| EXERCISE DESCRIPTION |
Looking at the data below, report how many lines contain "sequence", with no other words.
==========
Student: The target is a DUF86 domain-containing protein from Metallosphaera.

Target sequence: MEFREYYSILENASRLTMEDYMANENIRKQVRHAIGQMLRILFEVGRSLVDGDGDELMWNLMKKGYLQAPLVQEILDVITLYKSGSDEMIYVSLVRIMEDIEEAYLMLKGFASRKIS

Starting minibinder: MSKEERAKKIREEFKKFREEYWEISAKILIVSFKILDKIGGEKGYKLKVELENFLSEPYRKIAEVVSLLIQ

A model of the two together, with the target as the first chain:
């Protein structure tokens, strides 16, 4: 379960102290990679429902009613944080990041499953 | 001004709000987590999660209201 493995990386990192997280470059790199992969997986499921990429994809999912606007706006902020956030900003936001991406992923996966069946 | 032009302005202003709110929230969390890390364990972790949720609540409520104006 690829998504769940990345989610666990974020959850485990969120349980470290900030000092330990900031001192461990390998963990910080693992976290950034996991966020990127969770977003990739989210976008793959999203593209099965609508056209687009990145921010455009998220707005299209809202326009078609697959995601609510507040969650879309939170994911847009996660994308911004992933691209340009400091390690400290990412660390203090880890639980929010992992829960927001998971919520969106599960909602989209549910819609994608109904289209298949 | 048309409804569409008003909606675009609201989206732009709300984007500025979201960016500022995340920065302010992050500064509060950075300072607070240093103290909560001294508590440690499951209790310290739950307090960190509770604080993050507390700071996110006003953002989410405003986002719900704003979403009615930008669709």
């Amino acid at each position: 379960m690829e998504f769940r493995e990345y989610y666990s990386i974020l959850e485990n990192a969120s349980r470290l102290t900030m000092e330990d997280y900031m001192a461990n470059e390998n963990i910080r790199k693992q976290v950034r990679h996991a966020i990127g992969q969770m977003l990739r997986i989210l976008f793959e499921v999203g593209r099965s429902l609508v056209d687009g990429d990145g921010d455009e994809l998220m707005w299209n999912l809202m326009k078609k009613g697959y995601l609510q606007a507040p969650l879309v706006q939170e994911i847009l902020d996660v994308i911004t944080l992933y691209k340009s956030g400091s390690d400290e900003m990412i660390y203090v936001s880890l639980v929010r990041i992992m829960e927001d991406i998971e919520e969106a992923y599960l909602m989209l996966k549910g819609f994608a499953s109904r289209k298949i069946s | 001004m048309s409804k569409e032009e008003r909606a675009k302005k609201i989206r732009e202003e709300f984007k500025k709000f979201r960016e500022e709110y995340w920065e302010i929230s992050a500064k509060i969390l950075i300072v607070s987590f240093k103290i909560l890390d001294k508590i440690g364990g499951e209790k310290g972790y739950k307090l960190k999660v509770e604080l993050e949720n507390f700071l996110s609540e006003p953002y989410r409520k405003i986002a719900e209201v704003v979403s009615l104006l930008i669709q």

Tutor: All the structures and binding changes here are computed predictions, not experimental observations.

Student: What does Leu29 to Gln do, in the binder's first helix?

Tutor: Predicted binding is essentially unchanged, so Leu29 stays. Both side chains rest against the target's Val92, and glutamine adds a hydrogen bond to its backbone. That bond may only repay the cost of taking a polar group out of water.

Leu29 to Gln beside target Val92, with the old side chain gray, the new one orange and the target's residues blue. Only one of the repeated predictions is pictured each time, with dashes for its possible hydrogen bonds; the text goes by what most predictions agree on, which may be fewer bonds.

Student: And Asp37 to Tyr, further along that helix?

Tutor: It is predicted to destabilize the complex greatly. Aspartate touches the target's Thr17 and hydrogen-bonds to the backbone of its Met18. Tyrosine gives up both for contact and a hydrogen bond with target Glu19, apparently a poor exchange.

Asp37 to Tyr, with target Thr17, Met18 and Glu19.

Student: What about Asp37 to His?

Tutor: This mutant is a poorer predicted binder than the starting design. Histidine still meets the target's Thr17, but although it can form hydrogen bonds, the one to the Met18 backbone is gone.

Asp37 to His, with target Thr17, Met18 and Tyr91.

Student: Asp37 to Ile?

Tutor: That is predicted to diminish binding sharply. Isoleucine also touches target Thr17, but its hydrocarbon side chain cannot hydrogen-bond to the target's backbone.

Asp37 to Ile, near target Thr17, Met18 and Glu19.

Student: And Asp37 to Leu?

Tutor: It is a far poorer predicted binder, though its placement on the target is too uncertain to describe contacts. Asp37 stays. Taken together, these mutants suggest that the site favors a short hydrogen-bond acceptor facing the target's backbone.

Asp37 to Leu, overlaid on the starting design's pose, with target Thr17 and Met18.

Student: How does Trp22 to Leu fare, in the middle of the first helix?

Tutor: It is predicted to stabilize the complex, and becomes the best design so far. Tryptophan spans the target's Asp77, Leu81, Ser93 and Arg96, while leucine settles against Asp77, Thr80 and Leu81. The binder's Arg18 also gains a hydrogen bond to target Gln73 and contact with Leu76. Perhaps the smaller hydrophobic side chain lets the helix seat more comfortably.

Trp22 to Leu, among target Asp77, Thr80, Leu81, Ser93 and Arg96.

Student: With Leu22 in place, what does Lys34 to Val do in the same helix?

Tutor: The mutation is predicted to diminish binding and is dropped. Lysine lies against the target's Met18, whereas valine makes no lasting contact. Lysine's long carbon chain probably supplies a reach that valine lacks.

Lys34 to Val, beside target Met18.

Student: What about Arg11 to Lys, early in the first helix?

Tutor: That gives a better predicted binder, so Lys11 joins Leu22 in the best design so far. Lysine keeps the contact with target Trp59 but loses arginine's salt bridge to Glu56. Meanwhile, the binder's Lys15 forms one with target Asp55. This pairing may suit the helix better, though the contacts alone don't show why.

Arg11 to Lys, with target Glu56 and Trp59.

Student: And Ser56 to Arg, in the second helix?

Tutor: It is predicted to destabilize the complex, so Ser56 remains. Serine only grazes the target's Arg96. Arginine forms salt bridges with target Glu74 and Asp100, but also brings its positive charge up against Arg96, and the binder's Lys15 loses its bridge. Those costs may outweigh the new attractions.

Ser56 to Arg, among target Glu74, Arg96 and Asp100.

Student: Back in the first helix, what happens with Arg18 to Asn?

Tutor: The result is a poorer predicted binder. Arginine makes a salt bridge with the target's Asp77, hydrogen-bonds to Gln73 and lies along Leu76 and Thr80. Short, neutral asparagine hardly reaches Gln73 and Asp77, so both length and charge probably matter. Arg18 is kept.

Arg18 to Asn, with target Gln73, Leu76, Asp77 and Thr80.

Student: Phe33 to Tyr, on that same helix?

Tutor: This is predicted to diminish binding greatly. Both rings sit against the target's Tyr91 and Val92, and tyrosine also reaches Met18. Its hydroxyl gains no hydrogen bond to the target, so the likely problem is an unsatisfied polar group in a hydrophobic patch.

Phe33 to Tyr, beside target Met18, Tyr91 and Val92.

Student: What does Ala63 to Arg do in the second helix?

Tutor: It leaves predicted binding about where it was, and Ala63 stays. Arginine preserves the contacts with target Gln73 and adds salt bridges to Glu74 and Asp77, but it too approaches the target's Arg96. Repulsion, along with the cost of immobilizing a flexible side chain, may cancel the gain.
==========
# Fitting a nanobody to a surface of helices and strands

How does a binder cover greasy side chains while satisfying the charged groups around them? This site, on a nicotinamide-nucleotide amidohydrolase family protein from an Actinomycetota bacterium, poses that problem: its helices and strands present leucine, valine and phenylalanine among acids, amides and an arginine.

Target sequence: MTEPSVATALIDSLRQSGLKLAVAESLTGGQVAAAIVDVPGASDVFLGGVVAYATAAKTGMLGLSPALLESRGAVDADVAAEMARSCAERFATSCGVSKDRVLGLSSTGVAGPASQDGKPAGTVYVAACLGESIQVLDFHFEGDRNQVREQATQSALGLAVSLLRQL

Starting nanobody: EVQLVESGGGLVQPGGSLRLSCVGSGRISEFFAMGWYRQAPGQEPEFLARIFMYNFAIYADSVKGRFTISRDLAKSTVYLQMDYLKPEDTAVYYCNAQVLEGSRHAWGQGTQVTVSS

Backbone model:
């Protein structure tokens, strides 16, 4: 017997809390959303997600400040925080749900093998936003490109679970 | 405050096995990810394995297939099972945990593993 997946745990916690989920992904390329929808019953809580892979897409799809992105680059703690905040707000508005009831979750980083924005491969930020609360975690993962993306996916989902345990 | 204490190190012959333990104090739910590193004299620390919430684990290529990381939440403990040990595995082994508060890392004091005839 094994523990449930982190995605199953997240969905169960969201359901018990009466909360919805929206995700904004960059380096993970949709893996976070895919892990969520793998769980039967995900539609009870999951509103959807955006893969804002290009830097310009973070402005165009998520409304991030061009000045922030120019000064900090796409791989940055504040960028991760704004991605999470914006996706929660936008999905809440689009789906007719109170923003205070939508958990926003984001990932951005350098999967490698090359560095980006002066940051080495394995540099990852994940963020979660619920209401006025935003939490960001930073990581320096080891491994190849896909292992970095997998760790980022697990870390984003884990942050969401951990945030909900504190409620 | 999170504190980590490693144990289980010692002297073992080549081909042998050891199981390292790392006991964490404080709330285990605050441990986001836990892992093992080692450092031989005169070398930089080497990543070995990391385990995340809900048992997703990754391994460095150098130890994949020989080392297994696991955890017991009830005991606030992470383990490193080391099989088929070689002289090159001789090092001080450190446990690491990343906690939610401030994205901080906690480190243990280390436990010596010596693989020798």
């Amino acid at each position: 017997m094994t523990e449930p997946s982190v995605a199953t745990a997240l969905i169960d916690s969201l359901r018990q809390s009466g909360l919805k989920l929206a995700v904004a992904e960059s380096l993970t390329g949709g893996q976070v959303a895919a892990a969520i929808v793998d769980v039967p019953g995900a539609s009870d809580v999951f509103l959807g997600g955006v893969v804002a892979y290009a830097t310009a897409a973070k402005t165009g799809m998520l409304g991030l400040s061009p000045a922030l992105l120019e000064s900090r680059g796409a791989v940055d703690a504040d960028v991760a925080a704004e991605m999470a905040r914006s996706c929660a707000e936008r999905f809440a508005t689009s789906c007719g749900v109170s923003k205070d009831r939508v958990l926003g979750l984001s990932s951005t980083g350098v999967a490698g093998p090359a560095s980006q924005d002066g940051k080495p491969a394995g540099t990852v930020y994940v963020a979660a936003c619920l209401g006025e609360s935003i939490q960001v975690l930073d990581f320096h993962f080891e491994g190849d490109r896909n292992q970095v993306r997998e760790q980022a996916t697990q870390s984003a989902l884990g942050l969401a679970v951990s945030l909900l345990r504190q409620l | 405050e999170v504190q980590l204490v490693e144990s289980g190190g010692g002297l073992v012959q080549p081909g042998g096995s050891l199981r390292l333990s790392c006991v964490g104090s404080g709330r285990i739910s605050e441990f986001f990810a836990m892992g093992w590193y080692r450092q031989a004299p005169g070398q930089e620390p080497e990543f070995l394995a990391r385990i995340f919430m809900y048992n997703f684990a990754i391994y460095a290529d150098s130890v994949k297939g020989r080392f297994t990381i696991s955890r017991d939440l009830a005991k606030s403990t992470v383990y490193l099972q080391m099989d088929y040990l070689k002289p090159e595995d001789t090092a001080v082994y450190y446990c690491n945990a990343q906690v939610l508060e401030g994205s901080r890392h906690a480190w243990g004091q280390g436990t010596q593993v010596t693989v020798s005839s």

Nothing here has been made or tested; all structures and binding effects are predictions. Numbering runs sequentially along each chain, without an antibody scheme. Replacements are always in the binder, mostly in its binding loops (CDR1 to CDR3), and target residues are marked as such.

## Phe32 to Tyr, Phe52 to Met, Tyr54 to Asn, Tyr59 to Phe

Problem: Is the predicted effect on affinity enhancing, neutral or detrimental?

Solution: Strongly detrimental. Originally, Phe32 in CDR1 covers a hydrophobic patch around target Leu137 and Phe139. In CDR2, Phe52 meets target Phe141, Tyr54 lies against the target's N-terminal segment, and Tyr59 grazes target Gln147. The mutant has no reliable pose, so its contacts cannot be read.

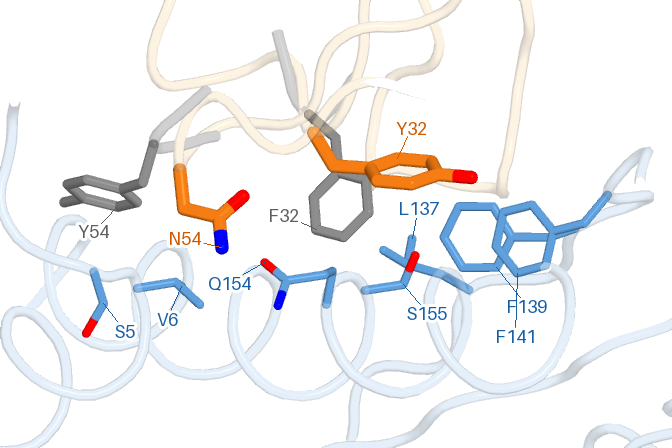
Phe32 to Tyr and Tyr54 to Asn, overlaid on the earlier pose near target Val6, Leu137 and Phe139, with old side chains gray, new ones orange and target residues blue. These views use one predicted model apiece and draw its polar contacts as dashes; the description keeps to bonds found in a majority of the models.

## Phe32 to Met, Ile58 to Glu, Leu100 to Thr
==========
| ANSWER TO THIS TASK |
2